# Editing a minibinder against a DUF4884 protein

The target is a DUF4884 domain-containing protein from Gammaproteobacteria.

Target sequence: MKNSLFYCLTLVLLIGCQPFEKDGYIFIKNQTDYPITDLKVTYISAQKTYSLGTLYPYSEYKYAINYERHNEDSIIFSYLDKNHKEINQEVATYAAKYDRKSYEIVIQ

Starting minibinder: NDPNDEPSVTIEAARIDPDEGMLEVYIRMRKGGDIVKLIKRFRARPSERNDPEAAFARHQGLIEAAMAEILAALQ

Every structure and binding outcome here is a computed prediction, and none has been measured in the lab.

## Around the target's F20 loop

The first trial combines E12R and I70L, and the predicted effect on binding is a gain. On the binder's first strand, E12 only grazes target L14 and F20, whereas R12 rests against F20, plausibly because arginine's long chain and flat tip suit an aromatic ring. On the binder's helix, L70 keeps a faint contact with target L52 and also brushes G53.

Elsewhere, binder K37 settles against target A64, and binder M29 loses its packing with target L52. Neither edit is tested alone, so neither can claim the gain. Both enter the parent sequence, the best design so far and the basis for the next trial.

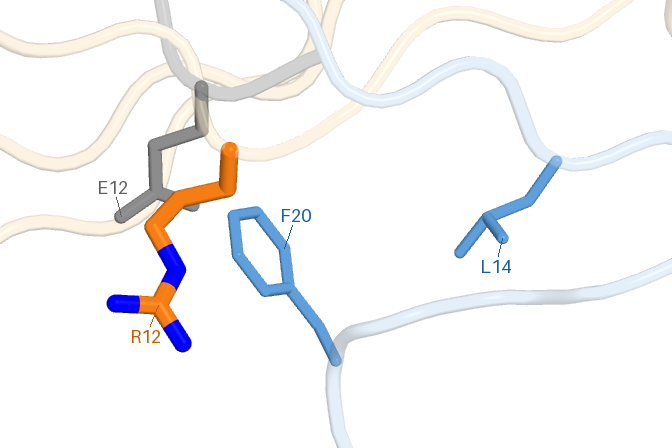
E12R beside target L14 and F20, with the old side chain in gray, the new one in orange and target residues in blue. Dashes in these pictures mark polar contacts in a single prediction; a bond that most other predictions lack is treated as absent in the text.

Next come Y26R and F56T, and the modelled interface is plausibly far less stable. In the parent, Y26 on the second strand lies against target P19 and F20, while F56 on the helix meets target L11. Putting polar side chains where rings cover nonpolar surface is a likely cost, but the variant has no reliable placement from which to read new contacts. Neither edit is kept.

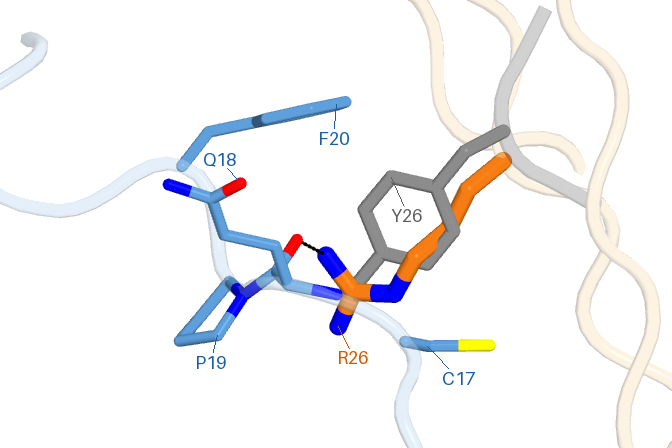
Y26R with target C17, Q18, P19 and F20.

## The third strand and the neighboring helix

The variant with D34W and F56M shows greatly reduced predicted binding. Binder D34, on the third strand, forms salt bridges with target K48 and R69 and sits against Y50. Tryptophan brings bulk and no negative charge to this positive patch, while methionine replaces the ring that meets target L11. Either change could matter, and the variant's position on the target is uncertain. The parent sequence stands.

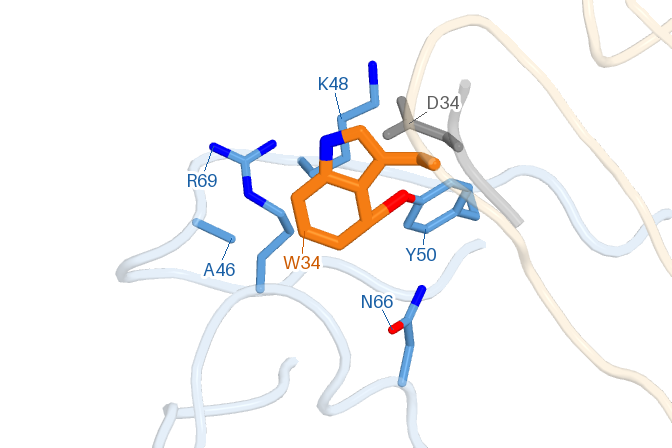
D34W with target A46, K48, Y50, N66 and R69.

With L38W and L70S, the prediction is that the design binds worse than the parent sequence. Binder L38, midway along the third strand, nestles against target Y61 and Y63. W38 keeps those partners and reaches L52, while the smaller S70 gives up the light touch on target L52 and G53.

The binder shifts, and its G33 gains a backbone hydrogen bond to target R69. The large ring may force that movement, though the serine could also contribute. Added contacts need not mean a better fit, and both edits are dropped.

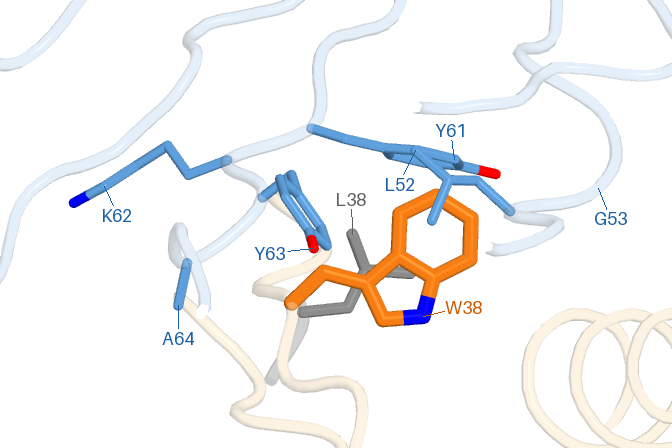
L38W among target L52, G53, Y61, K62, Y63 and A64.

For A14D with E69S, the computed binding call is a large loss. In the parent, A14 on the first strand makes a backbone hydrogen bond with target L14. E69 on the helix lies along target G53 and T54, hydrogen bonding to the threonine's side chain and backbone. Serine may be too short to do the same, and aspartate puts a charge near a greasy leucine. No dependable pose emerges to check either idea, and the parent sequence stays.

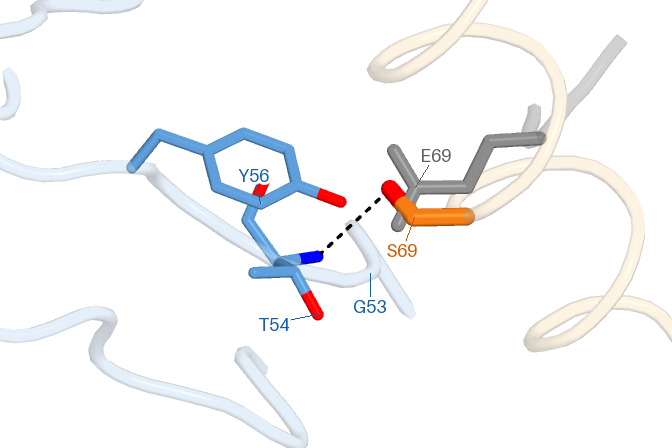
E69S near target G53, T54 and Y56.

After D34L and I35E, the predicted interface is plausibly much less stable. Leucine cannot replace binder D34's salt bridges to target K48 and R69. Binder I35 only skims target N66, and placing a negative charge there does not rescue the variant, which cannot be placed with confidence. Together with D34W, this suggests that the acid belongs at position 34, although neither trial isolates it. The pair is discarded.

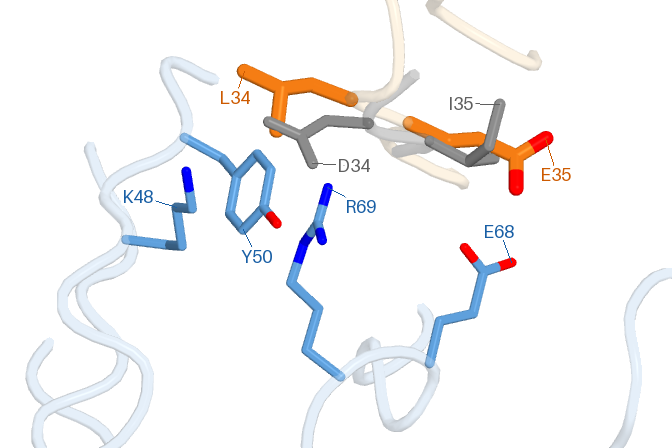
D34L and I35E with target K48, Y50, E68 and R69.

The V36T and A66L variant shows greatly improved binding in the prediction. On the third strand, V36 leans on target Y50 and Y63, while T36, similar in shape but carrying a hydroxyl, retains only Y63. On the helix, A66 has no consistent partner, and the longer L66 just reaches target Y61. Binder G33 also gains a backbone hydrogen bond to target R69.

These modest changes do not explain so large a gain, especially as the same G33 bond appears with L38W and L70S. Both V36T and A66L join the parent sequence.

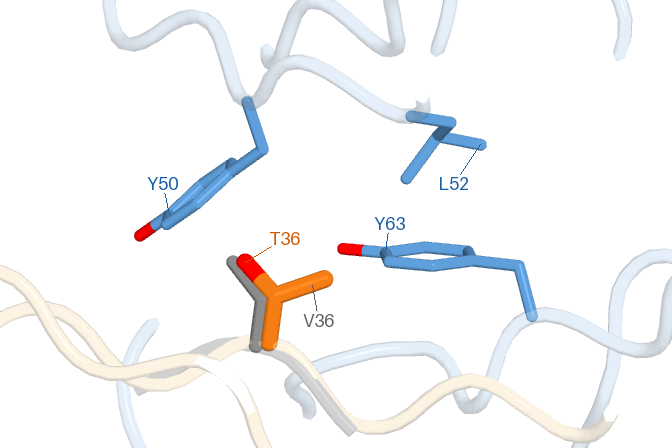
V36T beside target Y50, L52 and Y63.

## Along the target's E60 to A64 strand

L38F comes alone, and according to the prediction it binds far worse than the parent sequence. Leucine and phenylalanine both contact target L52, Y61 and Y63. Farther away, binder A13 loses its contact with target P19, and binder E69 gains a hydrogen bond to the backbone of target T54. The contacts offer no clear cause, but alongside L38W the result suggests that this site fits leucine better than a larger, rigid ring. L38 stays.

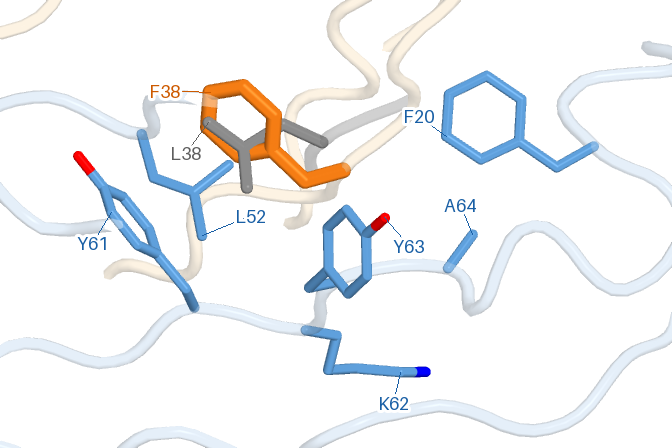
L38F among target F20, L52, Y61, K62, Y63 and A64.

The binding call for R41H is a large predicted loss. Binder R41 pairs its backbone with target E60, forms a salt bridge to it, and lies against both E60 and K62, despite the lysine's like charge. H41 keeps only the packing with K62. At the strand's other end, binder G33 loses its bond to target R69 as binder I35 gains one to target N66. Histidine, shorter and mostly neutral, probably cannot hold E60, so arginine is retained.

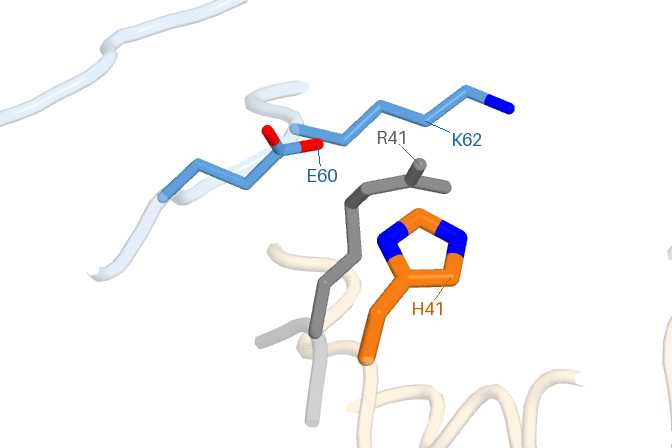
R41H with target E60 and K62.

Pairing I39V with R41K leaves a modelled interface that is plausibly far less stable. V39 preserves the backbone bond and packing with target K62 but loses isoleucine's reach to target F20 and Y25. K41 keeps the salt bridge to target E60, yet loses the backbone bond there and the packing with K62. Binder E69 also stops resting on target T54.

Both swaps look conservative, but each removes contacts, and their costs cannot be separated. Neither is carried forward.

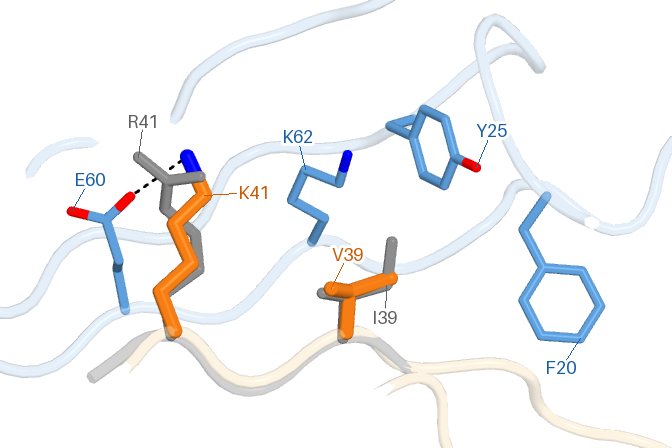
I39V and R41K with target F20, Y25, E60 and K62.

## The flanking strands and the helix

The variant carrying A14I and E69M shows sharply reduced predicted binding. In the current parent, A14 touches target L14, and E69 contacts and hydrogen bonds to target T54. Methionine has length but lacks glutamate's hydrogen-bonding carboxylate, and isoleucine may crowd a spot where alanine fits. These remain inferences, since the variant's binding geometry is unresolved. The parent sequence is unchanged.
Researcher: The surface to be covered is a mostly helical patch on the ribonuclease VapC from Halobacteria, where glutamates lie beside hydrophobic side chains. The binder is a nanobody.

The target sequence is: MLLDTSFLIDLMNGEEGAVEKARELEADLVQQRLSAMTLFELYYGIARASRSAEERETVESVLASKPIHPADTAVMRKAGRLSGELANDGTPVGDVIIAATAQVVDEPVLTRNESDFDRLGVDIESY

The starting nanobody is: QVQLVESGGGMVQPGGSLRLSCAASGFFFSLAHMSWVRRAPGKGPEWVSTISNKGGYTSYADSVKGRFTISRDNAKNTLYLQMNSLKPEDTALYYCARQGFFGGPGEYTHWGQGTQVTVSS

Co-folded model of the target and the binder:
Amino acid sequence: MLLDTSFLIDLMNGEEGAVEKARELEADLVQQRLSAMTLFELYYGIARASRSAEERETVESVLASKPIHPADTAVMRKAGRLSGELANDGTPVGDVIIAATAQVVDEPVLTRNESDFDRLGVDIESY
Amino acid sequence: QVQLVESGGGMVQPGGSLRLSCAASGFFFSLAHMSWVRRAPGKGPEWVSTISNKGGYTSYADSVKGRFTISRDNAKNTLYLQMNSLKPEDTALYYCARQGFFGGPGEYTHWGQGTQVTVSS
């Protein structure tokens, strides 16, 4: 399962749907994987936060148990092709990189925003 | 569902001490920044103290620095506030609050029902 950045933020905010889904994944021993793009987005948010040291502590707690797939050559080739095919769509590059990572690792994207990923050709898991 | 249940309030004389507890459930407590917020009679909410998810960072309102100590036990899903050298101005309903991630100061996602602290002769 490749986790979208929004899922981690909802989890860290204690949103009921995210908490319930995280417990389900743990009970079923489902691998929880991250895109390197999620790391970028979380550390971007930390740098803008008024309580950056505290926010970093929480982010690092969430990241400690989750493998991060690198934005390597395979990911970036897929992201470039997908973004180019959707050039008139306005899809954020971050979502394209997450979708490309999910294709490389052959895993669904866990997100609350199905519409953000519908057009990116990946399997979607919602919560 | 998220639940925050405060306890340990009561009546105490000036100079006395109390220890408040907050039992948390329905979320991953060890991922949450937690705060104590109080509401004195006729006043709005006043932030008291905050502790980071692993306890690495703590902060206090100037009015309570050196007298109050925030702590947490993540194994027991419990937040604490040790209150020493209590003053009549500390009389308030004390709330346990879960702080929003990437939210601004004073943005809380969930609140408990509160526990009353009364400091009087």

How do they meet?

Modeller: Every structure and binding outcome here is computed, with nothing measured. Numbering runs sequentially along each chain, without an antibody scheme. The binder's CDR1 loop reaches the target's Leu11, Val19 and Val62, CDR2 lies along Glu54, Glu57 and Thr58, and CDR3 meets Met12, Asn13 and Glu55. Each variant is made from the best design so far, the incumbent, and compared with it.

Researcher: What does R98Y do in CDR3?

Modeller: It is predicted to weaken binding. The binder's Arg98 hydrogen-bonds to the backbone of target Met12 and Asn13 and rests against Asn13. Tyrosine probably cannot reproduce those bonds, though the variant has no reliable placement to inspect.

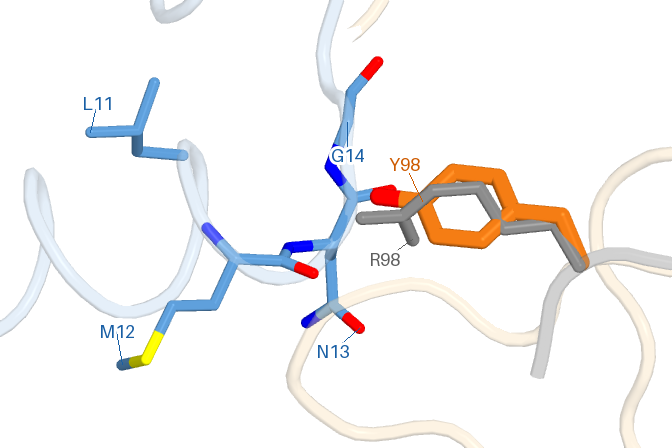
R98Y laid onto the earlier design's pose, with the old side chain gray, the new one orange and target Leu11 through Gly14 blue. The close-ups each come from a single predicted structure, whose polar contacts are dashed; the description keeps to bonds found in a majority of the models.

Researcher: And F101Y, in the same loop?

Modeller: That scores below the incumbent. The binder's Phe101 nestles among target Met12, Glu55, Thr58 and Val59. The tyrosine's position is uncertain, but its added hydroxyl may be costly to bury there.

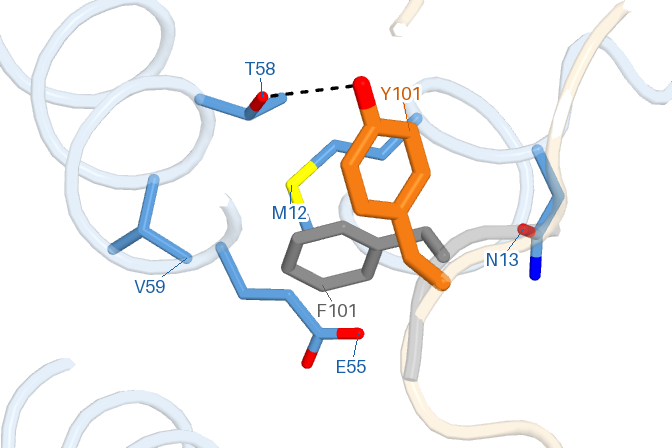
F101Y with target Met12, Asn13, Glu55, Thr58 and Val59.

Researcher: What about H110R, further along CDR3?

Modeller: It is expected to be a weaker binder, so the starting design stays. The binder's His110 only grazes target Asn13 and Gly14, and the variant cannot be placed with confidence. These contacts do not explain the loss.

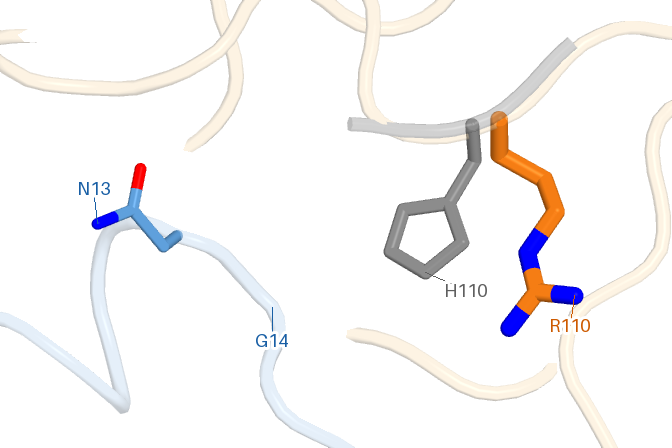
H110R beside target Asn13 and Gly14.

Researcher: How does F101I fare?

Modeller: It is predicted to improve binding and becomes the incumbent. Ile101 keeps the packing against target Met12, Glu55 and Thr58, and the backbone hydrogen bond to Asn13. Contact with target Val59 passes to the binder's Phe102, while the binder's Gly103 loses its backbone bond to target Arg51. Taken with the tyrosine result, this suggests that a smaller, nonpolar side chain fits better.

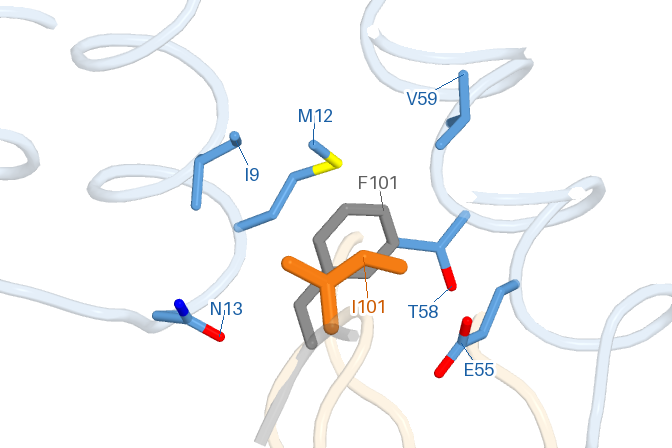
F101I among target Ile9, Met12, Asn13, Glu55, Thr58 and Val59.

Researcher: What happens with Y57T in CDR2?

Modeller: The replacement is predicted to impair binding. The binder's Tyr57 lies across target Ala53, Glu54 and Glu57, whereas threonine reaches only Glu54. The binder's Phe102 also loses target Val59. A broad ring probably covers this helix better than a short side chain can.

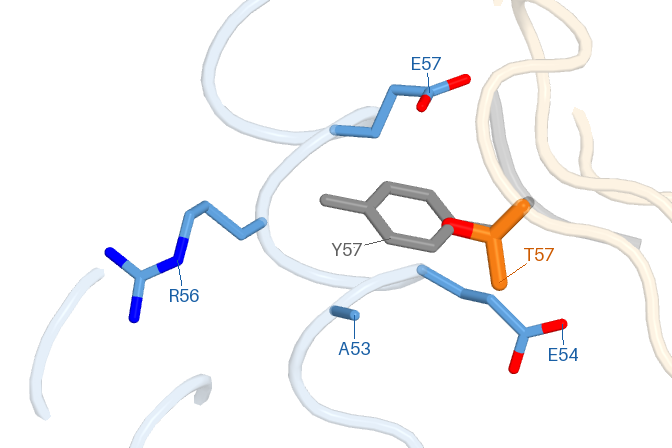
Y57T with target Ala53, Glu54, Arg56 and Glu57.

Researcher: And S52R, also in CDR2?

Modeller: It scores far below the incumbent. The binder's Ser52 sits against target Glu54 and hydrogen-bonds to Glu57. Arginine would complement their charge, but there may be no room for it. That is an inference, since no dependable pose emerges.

▶ What you need to do:
State the number of lines in the records that hold the string "QVQLVESGGGMVQPGGSLRLSCAASGFFFSLAHMSWVRRAPGKGPEWVSTISNKGGYTSYADSVKGRFTISRDNAKNTLYLQMNSLKPEDTALYYCARQGFFGGPGEYTHWGQGTQVTVSS", and add nothing.

▶ Solution to the exercise:
2